The girls were led to a courtyard and executed to chants of "Allaho Akbar, Allaho Akbar." When he is able to speak to his friend Naser, he finds an emaciated shadow who puts his mouth to Kahlili's ear and whispers, "Reza, please get Parveneh and Soheil out of here. I can't watch them being tortured anymore. This is unimaginable hell in here. These bloodthirsty animals raped Parveneh in front of me. They made me watch as they twisted Soheil's ankle around in a circle. How can God allow this? I pray for my death every second."

There are other vicious regimes in the world. There are torture chambers elsewhere, too. But as Michael Ledeen has tirelessly emphasized in a series of books (e.g., "The Iranian Time Bomb"), Iran conceives of itself as a revolutionary world movement, not as the mere government of a single country. Its tendrils extend throughout the world, from Iraq to Lebanon to Latin America to Europe. The mullahs are truly the "terror masters" (another Ledeen title) and in addition to their criminality at home, they are uniquely hostile to the United States.

Kahlili's account includes the celebrations among the Revolutionary Guard when a suicide bomber killed 241 American Marines in Beirut in 1983, and when the Pan Am airliner was brought down over Lockerbie, Scotland. He saw the contempt with which the regime greeted each pathetic new attempt at engagement by American officials.

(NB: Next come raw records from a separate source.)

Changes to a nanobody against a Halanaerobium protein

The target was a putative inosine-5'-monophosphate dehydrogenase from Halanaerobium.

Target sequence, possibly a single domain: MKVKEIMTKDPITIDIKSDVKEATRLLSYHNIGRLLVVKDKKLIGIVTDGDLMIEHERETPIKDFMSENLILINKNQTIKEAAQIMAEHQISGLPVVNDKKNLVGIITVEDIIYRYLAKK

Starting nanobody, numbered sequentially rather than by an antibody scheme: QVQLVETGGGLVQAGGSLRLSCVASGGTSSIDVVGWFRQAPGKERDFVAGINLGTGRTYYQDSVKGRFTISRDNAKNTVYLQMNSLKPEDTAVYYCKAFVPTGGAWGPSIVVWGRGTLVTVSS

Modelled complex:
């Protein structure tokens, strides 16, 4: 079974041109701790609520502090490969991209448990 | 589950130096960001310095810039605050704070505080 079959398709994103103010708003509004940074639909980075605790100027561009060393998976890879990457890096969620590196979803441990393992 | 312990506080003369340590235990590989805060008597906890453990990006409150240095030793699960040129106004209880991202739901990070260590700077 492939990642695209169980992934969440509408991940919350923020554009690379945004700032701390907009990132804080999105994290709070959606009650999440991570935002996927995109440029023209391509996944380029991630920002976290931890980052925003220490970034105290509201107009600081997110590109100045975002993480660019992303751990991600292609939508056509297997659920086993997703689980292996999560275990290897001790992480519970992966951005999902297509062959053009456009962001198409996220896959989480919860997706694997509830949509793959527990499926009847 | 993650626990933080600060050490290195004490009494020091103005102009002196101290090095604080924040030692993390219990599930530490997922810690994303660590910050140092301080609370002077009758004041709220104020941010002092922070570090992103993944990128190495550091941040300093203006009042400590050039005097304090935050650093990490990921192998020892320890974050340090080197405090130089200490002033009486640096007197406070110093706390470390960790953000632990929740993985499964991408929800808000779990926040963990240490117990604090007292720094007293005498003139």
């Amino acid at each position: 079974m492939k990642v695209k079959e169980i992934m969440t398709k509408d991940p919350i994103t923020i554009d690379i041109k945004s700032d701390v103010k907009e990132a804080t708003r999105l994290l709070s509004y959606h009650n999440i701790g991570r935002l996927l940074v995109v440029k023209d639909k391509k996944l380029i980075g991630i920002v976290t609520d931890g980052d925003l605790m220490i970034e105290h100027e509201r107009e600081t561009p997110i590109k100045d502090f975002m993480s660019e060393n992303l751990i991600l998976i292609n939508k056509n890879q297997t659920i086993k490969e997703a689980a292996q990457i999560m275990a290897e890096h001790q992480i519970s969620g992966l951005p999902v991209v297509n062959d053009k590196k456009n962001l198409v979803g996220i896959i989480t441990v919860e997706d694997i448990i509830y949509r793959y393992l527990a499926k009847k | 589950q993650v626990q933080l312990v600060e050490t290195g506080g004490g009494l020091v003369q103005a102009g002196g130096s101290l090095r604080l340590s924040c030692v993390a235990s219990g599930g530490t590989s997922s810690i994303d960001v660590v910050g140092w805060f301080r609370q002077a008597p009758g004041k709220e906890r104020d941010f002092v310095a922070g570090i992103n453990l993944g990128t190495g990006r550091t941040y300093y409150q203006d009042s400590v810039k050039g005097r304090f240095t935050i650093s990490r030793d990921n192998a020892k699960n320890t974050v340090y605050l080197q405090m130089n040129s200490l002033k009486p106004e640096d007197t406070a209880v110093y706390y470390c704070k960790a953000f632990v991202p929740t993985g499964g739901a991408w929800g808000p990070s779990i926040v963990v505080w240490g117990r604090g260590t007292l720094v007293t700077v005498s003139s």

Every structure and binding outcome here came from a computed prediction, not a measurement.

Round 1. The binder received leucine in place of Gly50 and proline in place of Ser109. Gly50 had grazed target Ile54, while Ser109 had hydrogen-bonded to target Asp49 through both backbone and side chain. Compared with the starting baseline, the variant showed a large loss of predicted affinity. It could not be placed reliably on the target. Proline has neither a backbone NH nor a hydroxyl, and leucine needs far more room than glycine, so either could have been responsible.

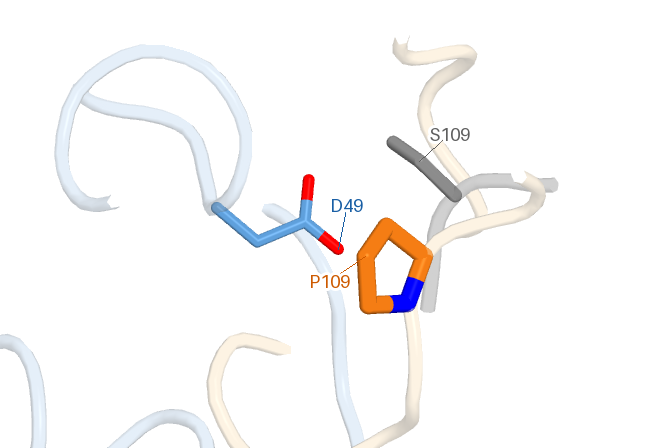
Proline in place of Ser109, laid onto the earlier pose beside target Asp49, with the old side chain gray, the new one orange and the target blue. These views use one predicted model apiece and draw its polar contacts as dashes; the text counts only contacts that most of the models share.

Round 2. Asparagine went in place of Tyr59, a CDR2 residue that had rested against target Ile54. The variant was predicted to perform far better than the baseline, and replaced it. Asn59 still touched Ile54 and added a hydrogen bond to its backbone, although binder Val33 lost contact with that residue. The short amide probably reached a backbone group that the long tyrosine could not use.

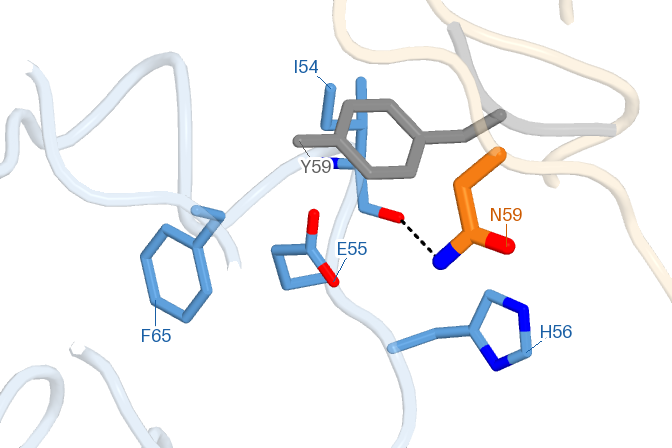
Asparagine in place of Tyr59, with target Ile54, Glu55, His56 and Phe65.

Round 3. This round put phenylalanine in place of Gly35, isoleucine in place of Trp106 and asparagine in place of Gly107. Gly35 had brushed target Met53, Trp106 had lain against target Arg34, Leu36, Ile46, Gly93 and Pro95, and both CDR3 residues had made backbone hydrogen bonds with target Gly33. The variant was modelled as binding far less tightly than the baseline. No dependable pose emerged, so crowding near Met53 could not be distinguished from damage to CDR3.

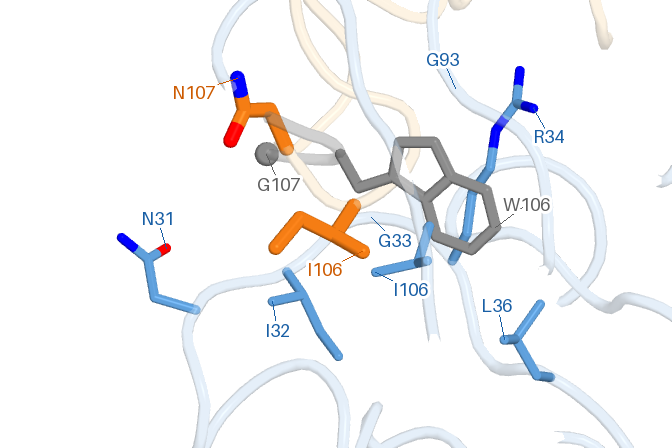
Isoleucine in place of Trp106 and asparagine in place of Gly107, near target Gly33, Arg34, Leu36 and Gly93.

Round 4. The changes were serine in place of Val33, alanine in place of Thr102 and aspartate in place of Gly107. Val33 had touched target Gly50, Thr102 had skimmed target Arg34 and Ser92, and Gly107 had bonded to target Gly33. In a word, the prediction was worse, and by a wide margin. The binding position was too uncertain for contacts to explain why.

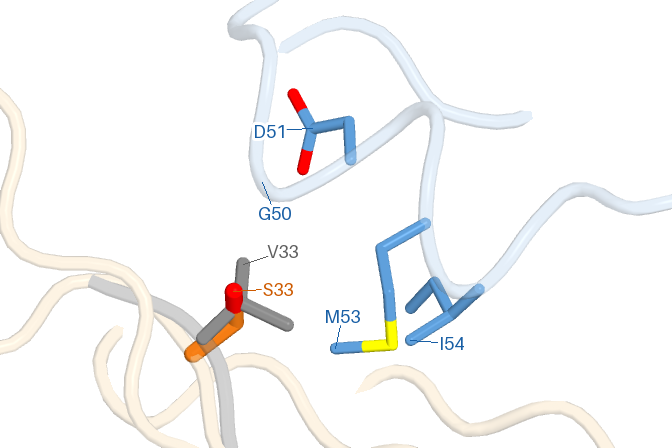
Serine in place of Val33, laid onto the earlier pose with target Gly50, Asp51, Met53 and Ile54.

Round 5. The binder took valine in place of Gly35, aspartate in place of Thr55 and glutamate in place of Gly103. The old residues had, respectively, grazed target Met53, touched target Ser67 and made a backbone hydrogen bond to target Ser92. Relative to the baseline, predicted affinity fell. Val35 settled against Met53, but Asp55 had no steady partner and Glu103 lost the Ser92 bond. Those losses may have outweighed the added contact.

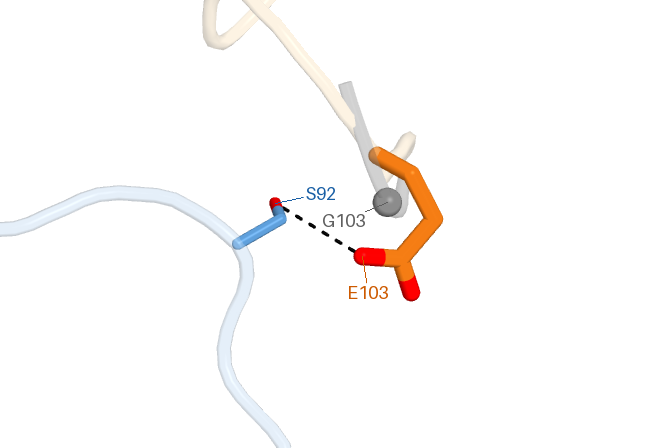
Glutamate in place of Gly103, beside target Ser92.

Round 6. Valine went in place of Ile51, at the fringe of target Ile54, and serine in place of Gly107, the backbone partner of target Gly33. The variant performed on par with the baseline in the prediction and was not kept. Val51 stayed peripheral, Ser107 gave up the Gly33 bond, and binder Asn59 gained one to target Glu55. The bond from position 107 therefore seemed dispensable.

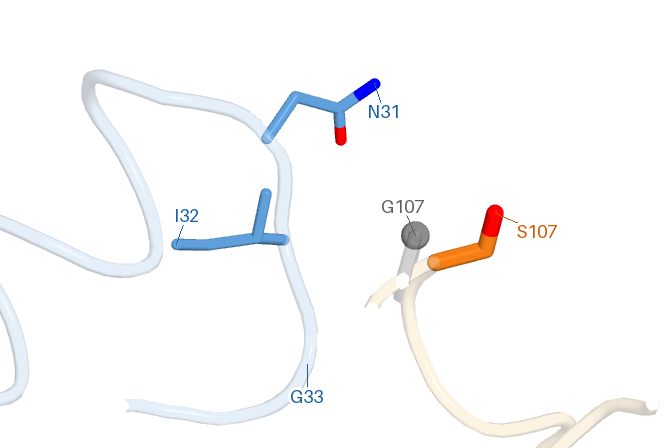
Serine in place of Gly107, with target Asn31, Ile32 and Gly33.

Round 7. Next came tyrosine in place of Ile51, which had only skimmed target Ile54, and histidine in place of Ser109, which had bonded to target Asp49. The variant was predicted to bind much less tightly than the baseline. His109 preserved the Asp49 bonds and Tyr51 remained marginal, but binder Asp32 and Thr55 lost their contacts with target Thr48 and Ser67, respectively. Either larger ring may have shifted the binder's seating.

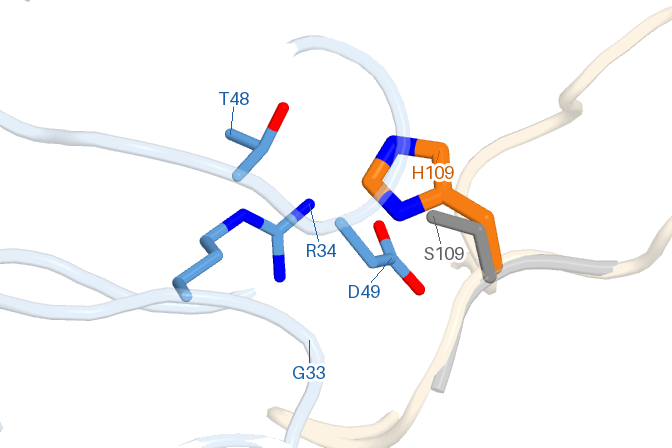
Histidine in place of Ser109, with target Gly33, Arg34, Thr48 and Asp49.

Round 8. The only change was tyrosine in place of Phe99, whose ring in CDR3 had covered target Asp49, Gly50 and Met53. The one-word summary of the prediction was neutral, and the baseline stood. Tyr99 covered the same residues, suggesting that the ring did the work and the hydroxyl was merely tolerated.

Kahlili and his family are now safe in the U.S. But as the fate of Sakineh Ashtiani highlights, the mullocracy, still nourished by crazed dogmas, continues its murderous rampage. The question that hangs in the air is this: Kahlili risked torment and death to get the truth to the United States, believing that if we but knew, we would put a stop to it. Why didn't we? There is ignorance, and then there is willful blindness. We cannot claim the former.